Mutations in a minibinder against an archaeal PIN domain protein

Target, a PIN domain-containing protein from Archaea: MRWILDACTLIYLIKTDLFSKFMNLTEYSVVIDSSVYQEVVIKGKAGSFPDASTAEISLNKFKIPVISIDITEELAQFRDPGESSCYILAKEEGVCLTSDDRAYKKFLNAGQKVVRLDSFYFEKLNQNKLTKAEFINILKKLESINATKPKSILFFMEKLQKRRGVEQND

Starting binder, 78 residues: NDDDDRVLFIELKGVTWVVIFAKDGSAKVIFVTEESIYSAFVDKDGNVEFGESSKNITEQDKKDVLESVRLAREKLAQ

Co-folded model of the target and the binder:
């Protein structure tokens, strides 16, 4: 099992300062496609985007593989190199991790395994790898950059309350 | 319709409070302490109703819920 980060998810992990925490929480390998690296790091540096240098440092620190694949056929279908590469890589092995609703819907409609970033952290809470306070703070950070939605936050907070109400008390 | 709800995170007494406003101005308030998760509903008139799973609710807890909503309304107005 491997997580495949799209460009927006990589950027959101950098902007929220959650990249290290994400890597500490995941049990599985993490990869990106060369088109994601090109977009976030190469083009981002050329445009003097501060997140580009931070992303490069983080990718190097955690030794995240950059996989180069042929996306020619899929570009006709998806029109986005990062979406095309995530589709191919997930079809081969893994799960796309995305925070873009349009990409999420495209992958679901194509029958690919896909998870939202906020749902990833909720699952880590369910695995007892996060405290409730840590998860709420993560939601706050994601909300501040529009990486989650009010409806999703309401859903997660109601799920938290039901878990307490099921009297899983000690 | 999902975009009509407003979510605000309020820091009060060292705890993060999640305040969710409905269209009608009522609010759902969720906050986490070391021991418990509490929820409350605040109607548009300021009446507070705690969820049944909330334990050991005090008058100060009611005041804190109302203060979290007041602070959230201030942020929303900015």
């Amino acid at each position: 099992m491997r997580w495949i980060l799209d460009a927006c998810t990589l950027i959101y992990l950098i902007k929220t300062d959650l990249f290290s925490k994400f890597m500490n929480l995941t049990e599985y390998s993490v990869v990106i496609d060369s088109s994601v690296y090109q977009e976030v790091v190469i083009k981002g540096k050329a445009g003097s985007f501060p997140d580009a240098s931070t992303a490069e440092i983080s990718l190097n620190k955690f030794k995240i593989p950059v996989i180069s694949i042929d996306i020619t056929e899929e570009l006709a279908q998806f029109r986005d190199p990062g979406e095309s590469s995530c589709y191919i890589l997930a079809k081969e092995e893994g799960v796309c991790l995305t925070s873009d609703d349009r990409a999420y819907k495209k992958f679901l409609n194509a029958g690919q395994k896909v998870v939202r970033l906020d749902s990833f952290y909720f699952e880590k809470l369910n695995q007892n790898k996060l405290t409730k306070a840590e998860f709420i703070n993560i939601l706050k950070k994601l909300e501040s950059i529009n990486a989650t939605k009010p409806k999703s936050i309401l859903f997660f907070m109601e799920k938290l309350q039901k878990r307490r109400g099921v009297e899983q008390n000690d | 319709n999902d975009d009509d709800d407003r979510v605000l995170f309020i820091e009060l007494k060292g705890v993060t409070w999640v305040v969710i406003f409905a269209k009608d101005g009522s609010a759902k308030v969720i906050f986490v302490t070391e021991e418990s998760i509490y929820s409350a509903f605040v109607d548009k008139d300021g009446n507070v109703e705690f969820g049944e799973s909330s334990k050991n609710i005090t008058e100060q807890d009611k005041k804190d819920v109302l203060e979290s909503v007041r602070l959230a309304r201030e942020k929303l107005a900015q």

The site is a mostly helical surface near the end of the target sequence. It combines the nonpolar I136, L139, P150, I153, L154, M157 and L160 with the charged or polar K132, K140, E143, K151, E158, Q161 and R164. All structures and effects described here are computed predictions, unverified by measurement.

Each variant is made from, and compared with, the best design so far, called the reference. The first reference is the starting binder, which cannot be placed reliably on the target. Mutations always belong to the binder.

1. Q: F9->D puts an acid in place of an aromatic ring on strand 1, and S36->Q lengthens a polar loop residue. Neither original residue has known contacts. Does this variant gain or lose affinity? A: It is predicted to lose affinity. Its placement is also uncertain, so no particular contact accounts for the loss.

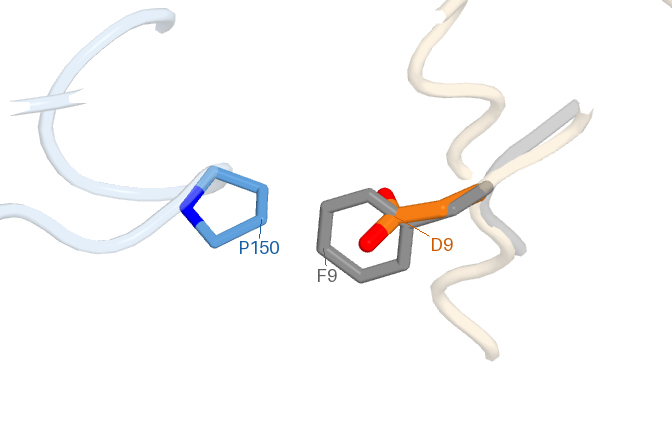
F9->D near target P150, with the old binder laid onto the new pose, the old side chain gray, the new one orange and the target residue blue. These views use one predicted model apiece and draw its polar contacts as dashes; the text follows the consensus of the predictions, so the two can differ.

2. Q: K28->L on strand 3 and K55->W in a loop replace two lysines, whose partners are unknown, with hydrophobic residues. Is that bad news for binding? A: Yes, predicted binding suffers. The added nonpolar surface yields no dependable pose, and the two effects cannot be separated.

Activity
Extract the lines beginning with the one that contains "The site is" and ending with the last line of the listing. Keep them exact and drop the pictures.

Response for this exercise
The site is a mostly helical surface near the end of the target sequence. It combines the nonpolar I136, L139, P150, I153, L154, M157 and L160 with the charged or polar K132, K140, E143, K151, E158, Q161 and R164. All structures and effects described here are computed predictions, unverified by measurement.

Each variant is made from, and compared with, the best design so far, called the reference. The first reference is the starting binder, which cannot be placed reliably on the target. Mutations always belong to the binder.

1. Q: F9->D puts an acid in place of an aromatic ring on strand 1, and S36->Q lengthens a polar loop residue. Neither original residue has known contacts. Does this variant gain or lose affinity? A: It is predicted to lose affinity. Its placement is also uncertain, so no particular contact accounts for the loss.

F9->D near target P150, with the old binder laid onto the new pose, the old side chain gray, the new one orange and the target residue blue. These views use one predicted model apiece and draw its polar contacts as dashes; the text follows the consensus of the predictions, so the two can differ.

2. Q: K28->L on strand 3 and K55->W in a loop replace two lysines, whose partners are unknown, with hydrophobic residues. Is that bad news for binding? A: Yes, predicted binding suffers. The added nonpolar surface yields no dependable pose, and the two effects cannot be separated.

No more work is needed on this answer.